When Simon Busuttil had gone to court with a heap of documents related to allegations of corruption involving Keith Schembri and Adrian Hillman, the Labour Party had tried to make a fool out of the then Opposition Leader and claimed that the box files were "empty."
Worse still, then PM Joseph Muscat had accused Busuttil of trying to waste the court's time.
Today, we know that those boxes weren't empty. And this was certainly not a waste of time.
The investigations carried out on the basis of those documents have led to some very serious charges against Schembri and several others.
After investigating the claims made in those "empty" box files, the magistrate and the police discovered a devilish plan that saw Allied Newspapers - publishers of Times of Malta - defrauded out of millions of euro over its purchase of a printing machine from Schembri's Kasco.
The court heard this week how the company was charged some €5.5 million extra, and how Schembri bought the printing press using offshore companies in order to avoid tax.
Kasco allegedly made a €5 million profit from the corrupt deal, and the money was to be split up between Keith Schembri, Adrian Hillman, Vince Buhagiar and Malcolm Scerri.
Three of them have already been charged with money laundering while the fourth, who is the subject of a European Arrest Warrant, is expected to share a similar fate.
History has proved Simon Busuttil right on this one. The question is: what else was he right about?
Which takes us back to a speech Busuttil delivered in Parliament on 12 November 2019 - a week before Yorgen Fenech was arrested and charged with being a mastermind in the murder of Daphne Caruana Galizia.
In that speech, Busuttil had referred to how he had been sued by Schembri after he had accused the latter of corruption during a protest in 2016, shortly after the Panama scandal broke.
Schembri had employed many delaying tactics in court, and PM Joseph Muscat had stuck his neck out for his colleague and friend.
Over the following months, it emerged that Schembri and Konrad Mizzi's Panama companies were to receive moneys from a company called 17 Black. It was later revealed that the Dubai company belonged to none other than Yorgen Fenech.
When Schembri finally appeared in court to be cross-examined, his lawyers tried every play in the book to keep him from talking. When that failed and Schembri was ordered by the magistrate to testify, Schembri first refused, saying that he risked incriminating himself, and then dropped the court case entirely.

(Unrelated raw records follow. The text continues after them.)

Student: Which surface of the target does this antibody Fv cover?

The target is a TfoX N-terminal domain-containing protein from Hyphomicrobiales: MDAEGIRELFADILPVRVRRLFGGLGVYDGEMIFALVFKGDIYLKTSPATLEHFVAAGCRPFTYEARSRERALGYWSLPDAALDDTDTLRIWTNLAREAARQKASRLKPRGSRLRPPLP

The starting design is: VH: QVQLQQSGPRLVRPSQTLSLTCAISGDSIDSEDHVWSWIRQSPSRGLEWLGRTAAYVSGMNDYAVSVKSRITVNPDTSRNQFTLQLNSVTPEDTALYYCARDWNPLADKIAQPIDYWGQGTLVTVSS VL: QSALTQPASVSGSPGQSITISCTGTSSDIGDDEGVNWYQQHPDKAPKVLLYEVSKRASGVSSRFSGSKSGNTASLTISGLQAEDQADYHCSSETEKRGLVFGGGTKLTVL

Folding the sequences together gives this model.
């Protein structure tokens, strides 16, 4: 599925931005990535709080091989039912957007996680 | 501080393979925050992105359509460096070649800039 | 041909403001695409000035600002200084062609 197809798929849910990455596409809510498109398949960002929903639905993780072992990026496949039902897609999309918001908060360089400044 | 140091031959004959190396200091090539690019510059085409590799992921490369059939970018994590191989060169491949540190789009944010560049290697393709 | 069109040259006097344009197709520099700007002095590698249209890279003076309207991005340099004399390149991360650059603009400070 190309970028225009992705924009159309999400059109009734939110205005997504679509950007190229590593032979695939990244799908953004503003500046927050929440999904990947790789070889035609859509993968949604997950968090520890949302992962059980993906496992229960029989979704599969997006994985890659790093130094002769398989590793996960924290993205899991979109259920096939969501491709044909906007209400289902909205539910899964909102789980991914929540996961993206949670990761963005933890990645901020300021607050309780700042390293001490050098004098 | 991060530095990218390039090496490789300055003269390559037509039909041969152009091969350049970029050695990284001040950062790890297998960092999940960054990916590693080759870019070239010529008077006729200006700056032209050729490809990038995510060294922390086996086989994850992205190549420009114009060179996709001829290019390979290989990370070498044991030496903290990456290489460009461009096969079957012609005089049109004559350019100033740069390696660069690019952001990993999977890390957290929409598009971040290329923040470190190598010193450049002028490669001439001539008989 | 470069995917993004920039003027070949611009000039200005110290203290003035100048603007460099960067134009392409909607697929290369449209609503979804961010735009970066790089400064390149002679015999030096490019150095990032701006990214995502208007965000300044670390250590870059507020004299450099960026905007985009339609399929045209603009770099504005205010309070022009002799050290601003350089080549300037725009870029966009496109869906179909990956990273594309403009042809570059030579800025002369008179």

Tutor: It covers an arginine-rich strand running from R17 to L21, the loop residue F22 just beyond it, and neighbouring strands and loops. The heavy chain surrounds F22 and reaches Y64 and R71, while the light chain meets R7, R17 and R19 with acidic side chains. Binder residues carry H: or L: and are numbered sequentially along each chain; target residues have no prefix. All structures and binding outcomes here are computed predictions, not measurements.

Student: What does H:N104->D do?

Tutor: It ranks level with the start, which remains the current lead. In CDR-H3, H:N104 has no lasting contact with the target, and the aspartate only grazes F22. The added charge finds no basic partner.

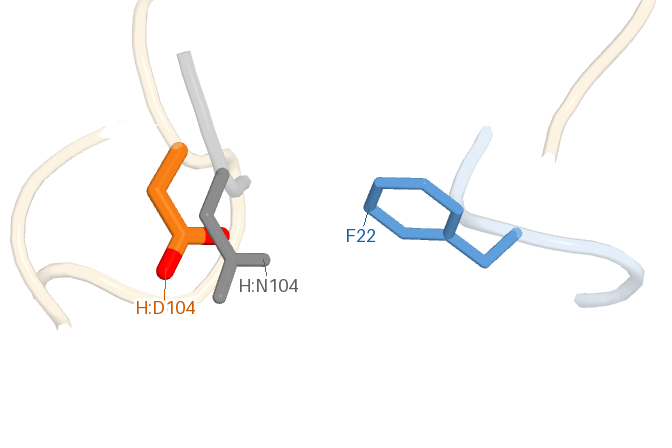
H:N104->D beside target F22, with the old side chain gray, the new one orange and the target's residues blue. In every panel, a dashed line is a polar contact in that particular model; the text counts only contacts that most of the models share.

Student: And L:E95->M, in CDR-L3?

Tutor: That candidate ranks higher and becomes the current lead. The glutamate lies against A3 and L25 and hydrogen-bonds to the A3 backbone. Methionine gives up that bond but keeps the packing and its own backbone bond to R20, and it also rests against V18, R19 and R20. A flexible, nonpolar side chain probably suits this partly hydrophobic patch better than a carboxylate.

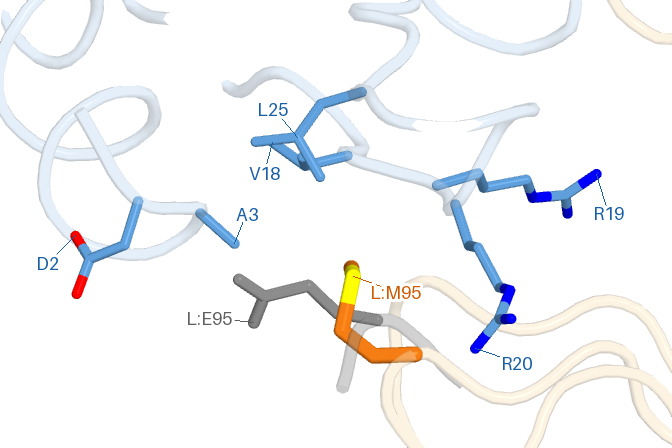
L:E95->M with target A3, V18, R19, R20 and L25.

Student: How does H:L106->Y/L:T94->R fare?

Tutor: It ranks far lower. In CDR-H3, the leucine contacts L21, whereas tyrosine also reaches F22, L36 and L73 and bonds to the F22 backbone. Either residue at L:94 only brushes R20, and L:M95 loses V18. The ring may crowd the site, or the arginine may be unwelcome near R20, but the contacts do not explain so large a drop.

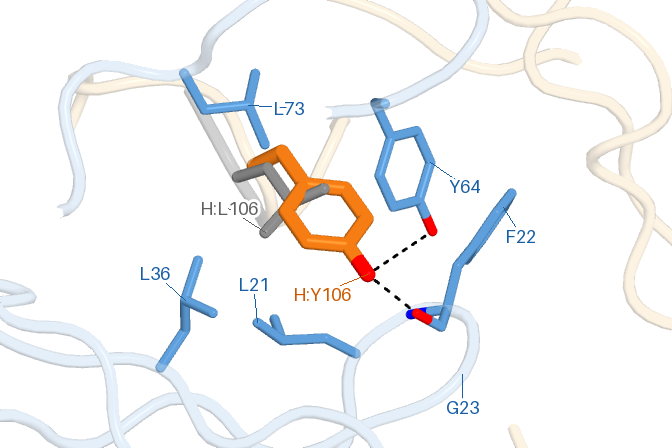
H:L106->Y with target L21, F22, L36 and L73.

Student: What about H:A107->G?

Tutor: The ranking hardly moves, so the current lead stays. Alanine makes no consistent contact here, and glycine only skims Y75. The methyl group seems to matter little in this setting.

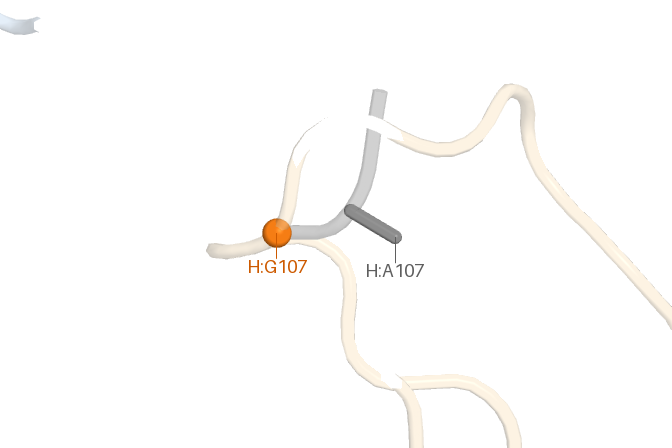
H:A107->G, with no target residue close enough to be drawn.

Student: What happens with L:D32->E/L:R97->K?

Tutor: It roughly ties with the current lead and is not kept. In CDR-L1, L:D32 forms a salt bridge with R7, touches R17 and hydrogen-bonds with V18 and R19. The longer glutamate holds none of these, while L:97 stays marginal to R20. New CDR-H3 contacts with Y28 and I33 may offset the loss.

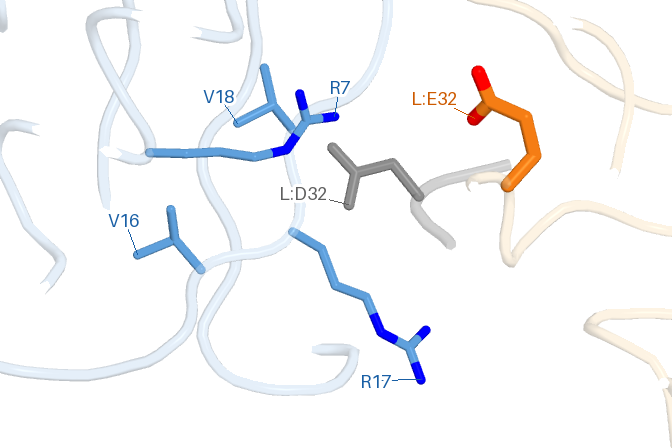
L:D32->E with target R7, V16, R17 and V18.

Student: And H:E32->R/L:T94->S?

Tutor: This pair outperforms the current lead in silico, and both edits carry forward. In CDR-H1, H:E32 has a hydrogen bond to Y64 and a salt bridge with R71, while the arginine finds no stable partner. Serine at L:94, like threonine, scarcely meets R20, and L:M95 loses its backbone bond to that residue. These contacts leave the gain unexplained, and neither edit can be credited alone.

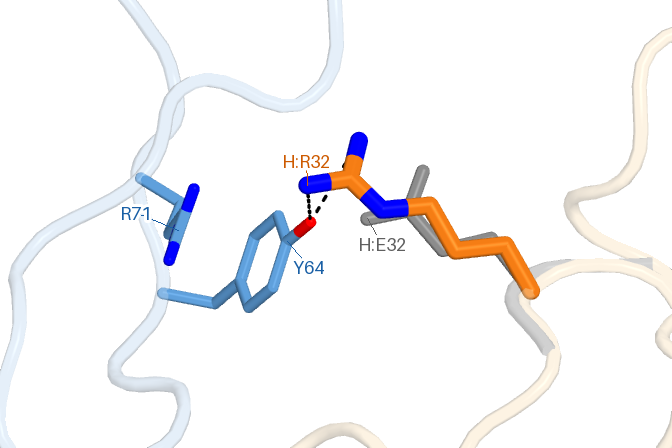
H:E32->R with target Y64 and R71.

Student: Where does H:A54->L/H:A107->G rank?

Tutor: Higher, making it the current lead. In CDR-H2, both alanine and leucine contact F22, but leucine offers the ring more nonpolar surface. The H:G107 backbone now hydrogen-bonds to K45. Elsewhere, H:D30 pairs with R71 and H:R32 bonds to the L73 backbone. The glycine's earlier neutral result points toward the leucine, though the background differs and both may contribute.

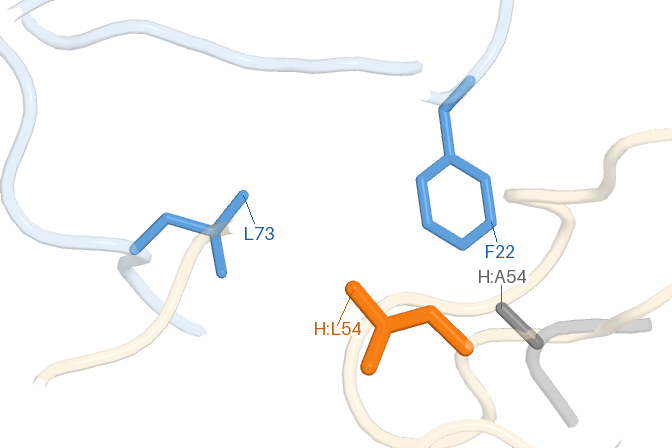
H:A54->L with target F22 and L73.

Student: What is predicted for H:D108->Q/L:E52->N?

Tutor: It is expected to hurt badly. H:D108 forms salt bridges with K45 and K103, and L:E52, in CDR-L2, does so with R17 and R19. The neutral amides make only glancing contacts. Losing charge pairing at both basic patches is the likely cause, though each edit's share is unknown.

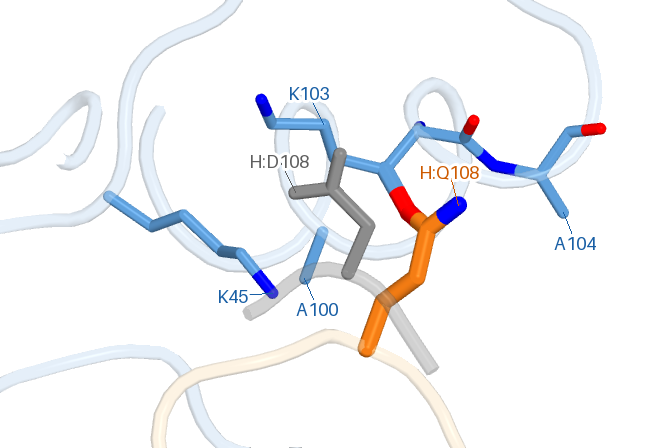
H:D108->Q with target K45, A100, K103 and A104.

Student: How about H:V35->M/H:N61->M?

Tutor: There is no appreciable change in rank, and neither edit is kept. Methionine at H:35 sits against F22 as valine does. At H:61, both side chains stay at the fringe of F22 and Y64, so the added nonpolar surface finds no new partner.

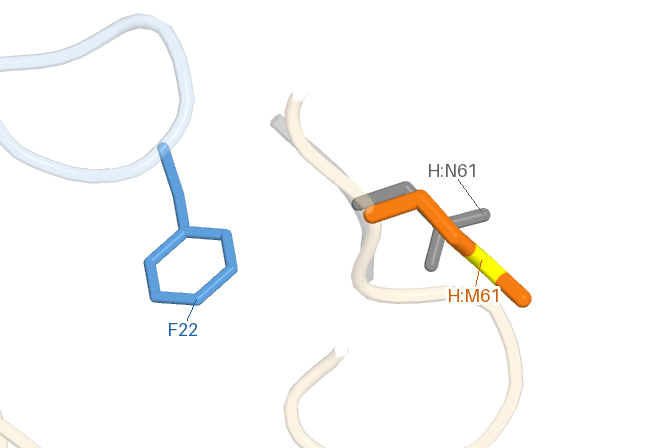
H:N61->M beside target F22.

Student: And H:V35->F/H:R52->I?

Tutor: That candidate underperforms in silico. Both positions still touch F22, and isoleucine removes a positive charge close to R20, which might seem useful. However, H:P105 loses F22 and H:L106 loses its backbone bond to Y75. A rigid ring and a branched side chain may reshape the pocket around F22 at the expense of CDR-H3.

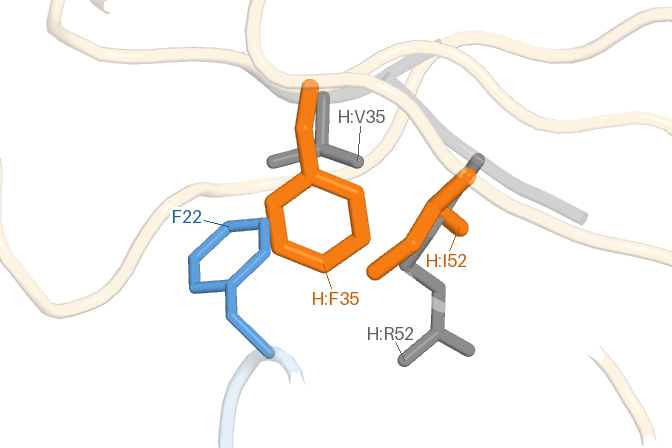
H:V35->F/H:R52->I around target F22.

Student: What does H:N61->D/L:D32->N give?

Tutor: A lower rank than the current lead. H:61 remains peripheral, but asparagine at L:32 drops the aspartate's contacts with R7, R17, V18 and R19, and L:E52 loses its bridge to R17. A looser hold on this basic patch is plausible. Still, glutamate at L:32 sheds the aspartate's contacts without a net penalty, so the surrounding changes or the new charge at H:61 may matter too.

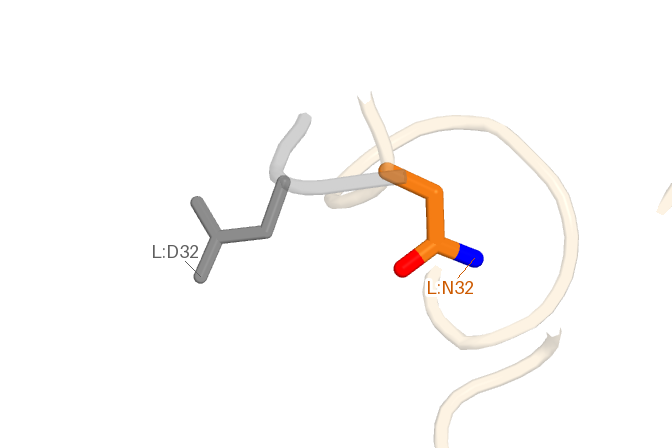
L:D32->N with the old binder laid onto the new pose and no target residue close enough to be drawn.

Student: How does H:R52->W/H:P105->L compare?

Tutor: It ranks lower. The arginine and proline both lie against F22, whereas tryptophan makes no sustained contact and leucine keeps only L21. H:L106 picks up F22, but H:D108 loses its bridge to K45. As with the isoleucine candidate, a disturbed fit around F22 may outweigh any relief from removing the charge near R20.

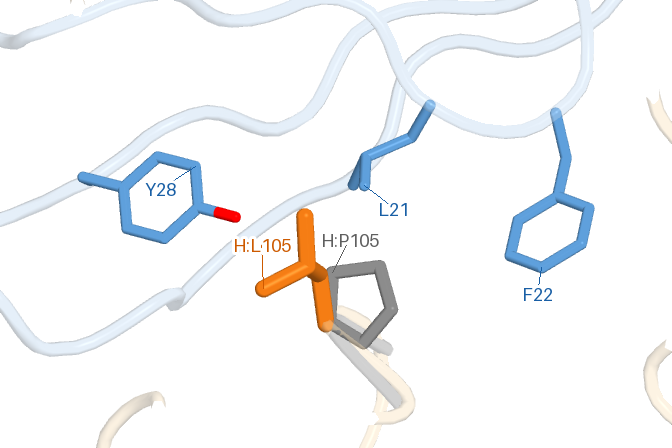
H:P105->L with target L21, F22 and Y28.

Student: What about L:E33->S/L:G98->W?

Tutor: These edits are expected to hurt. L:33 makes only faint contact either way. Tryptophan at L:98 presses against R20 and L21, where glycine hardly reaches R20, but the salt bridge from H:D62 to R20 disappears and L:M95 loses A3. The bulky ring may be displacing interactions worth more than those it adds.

Busuttil had said that this showed two things: firstly, that a crime would have to have been committed for someone to incriminate himself; and secondly that the fact that Schembri dropped the case was in itself an admission of guilt.
"On the witness stand, he refused to say what his link to 17 Black was. He had two choices ... either go to prison or answer. He chose to drop the case. This means that what Daphne said was true. What I said during the protest was true. That the claims they were going to receive money from corruption was true."
We have to keep in mind that Schembri was or is the subject of various inquiries.
The Schembri-Hillman inquiry has been concluded and police action was recommended.
Another inquiry about alleged kickbacks from Nexia BT's Brian Tonna to Schembri from the passport sales has also been concluded. In this particular case, no evidence was found that Schembri took kickbacks, but the magistrate declared that she did not believe the versions given by Schembri and Tonna. The Nexia BT boss, in fact, is currently being prosecuted.
There is yet another inquiry - one that is looking specifically into 17 Black - and which is still ongoing.
There are various other accusations Schembri is facing, including that he was helping his friend Yorgen Fenech evade justice by leaking him information from the Daphne murder investigation - the 'little' matter of Keith's lost mobile phone.
The country was this week transfixed on the court proceedings with relation to the Allied inquiry, but the fact is that there is much more that Keith Schembri is linked to.
It is quite safe to say that this political and corruption saga will not end here, or any time soon.
Busuttil had said something else in that Parliamentary speech which is still very relevant today. "They betrayed the public's trust and people are angry," he had said.
People still feel angry and betrayed now, including many genuine labourites who cannot believe how a small group of individuals turned what could have been one of the best governments in recent times into a quagmire of corruption.